▶ _Exercise_: From the entries, copy every line that carries the string "serine".

(Record extracts begins)

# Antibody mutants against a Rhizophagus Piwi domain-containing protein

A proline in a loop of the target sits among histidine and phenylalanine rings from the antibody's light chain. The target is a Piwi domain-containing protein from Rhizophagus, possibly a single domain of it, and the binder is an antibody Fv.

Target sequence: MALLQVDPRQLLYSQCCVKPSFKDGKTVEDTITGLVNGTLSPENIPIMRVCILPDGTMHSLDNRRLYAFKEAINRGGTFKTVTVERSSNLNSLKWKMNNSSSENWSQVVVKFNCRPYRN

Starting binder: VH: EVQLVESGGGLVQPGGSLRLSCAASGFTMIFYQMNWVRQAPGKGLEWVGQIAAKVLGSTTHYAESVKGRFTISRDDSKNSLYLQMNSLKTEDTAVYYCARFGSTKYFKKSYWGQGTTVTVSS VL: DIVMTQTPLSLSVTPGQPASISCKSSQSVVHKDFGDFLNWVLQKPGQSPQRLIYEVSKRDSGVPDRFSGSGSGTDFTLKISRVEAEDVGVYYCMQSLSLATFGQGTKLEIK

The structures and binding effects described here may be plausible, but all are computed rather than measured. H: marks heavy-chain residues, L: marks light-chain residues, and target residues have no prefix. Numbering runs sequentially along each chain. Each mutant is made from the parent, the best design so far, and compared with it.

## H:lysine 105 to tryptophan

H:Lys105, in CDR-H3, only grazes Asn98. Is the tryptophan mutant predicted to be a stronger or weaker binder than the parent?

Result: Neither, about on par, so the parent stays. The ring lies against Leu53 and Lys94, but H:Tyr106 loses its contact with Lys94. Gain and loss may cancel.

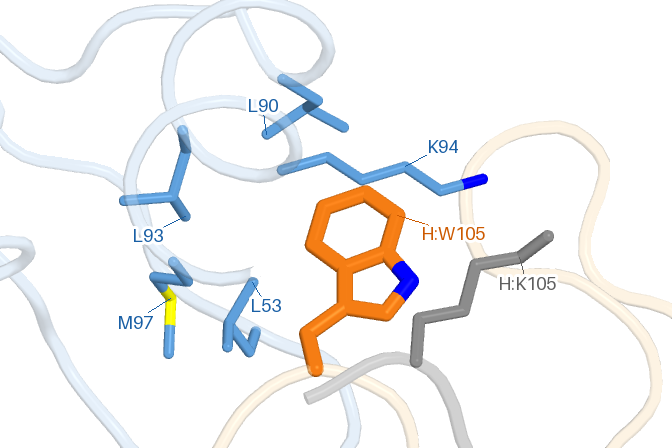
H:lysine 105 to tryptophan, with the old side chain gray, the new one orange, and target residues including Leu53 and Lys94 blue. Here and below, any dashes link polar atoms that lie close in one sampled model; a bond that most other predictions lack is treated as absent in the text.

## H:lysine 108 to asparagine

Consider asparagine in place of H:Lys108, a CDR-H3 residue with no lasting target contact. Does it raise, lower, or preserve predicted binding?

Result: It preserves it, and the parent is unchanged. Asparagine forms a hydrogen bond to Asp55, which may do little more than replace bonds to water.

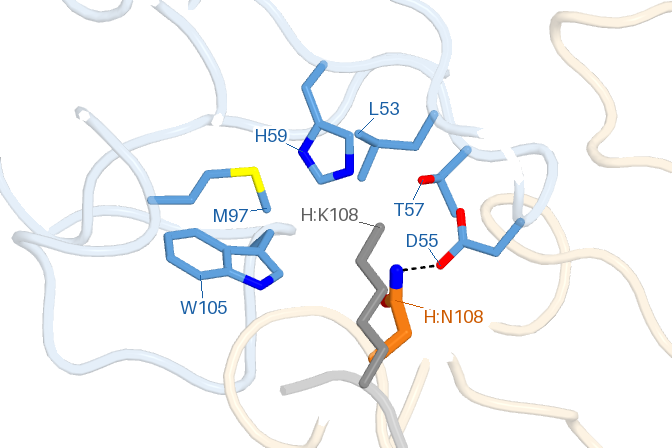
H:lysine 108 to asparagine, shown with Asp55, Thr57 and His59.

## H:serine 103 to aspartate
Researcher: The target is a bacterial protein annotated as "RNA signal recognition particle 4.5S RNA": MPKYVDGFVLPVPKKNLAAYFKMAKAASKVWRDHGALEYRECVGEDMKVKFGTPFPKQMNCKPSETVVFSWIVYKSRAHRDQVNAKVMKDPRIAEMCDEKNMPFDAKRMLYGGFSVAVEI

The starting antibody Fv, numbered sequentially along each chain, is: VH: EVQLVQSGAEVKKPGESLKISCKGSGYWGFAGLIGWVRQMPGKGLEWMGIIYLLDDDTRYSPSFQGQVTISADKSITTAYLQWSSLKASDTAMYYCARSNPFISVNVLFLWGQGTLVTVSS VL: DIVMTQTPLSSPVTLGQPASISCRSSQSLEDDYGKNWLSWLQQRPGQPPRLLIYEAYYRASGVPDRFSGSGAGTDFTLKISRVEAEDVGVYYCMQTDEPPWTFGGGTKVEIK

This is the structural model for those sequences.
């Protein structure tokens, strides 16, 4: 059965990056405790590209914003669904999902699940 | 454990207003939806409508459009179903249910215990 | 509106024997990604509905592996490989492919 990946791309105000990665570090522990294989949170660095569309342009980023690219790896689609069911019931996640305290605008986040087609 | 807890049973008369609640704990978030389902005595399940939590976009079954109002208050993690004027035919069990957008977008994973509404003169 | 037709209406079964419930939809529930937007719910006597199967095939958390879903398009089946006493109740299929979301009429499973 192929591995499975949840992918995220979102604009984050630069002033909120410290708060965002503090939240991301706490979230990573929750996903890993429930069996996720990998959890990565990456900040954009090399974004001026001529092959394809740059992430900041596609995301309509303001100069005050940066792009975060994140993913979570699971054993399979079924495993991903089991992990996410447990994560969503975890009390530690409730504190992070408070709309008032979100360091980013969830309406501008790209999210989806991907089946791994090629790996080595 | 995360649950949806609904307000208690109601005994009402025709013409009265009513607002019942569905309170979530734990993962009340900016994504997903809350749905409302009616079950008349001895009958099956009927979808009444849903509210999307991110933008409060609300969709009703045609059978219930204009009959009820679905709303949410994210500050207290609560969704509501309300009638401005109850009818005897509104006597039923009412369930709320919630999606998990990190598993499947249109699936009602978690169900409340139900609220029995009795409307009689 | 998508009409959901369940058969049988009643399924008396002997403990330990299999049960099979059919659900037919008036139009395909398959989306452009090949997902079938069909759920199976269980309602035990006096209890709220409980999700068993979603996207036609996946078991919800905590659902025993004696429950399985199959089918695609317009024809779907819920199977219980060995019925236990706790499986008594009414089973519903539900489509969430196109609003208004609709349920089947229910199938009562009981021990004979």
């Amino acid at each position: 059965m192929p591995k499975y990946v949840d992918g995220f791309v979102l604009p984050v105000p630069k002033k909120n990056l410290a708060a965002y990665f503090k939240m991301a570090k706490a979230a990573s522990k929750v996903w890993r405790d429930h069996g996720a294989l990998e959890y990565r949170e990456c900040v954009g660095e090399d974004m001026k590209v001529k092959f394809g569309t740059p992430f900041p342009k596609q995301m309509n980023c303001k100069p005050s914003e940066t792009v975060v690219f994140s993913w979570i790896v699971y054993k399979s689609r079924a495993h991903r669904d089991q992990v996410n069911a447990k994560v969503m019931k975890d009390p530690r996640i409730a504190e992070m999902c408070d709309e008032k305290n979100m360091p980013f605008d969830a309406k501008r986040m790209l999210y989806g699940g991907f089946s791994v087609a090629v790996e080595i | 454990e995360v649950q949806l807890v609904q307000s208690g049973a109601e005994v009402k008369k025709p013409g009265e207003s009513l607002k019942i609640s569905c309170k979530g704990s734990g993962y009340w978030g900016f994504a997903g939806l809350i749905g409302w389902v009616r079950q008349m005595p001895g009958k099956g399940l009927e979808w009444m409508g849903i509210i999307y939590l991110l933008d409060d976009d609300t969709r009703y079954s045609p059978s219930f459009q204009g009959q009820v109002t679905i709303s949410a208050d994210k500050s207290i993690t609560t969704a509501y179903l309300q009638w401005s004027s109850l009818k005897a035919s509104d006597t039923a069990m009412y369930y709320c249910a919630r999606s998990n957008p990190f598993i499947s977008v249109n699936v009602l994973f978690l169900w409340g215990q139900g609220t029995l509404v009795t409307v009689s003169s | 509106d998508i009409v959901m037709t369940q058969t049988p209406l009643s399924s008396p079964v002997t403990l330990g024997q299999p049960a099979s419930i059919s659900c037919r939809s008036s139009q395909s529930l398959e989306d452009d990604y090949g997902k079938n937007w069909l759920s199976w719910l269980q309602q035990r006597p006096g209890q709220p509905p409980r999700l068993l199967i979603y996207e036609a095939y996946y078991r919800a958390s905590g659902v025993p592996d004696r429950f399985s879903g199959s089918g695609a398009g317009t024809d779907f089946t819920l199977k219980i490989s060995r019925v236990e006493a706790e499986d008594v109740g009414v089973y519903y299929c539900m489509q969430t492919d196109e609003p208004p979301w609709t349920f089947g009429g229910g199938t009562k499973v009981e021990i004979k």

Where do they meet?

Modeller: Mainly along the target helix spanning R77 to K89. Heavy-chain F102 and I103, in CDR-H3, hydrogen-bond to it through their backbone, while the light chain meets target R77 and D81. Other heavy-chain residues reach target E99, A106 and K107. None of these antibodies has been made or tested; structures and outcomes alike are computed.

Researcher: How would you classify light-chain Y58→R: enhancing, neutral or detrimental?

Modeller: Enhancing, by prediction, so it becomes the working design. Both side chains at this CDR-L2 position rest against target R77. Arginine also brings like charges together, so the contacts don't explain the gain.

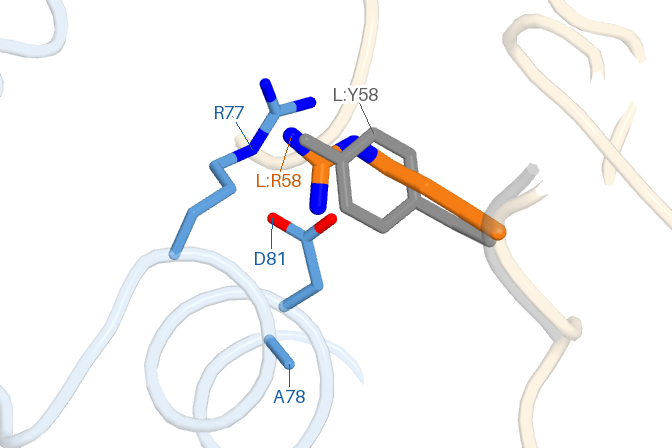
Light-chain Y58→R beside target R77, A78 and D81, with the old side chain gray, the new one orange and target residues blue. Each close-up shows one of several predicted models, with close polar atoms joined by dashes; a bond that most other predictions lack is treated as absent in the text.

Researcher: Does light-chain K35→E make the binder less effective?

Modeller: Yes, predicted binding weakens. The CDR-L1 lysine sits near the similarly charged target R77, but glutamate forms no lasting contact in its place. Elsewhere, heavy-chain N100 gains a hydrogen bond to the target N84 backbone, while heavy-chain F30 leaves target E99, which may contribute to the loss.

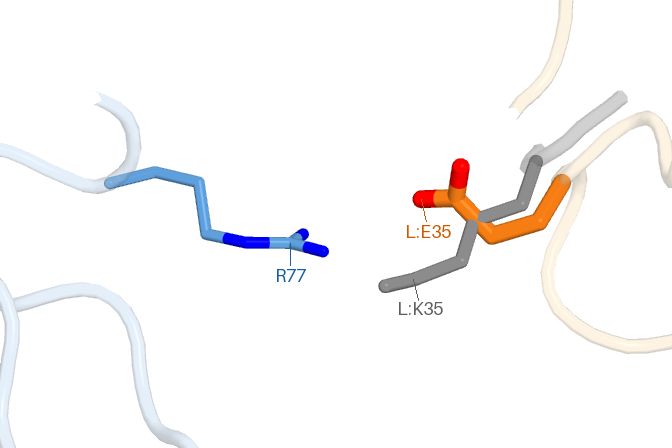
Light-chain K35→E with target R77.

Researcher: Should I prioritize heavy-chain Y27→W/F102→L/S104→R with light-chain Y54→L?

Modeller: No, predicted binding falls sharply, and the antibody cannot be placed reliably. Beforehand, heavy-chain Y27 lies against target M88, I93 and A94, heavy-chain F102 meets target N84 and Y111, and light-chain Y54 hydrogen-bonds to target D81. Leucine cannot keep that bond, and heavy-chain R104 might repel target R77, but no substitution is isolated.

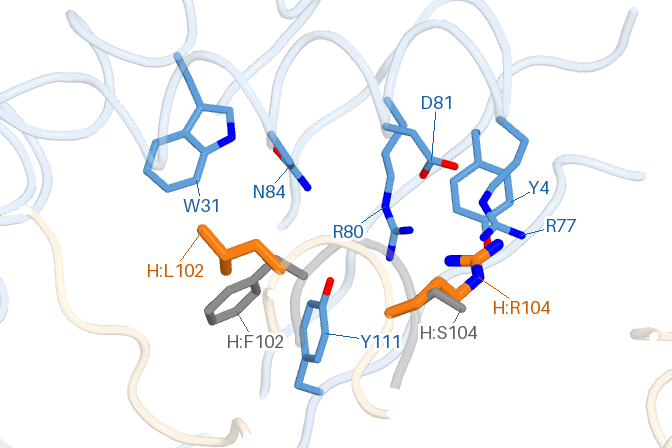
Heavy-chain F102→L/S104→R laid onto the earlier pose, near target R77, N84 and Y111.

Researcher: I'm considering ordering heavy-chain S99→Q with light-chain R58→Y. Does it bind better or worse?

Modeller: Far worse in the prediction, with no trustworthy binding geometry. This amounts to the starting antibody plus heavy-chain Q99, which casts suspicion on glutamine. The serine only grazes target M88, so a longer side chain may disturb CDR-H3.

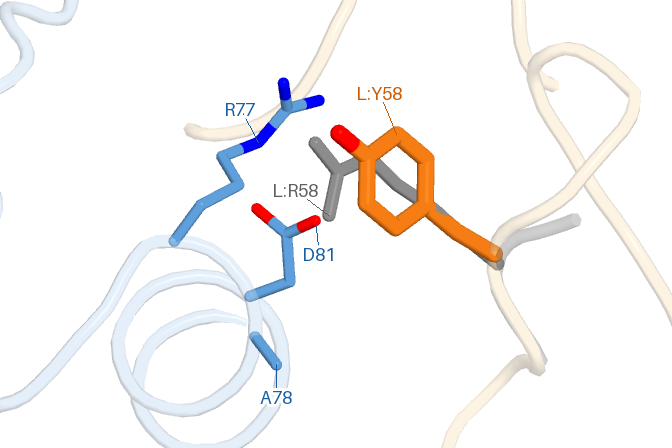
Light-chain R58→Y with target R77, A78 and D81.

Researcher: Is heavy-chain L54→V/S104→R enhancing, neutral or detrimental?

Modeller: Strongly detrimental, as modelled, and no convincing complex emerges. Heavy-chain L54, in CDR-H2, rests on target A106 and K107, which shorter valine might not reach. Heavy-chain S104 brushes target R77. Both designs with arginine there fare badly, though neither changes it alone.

(Record extracts ends)

▶ _Answer space_:
## H:serine 103 to aspartate
Modeller: Far worse in the prediction, with no trustworthy binding geometry. This amounts to the starting antibody plus heavy-chain Q99, which casts suspicion on glutamine. The serine only grazes target M88, so a longer side chain may disturb CDR-H3.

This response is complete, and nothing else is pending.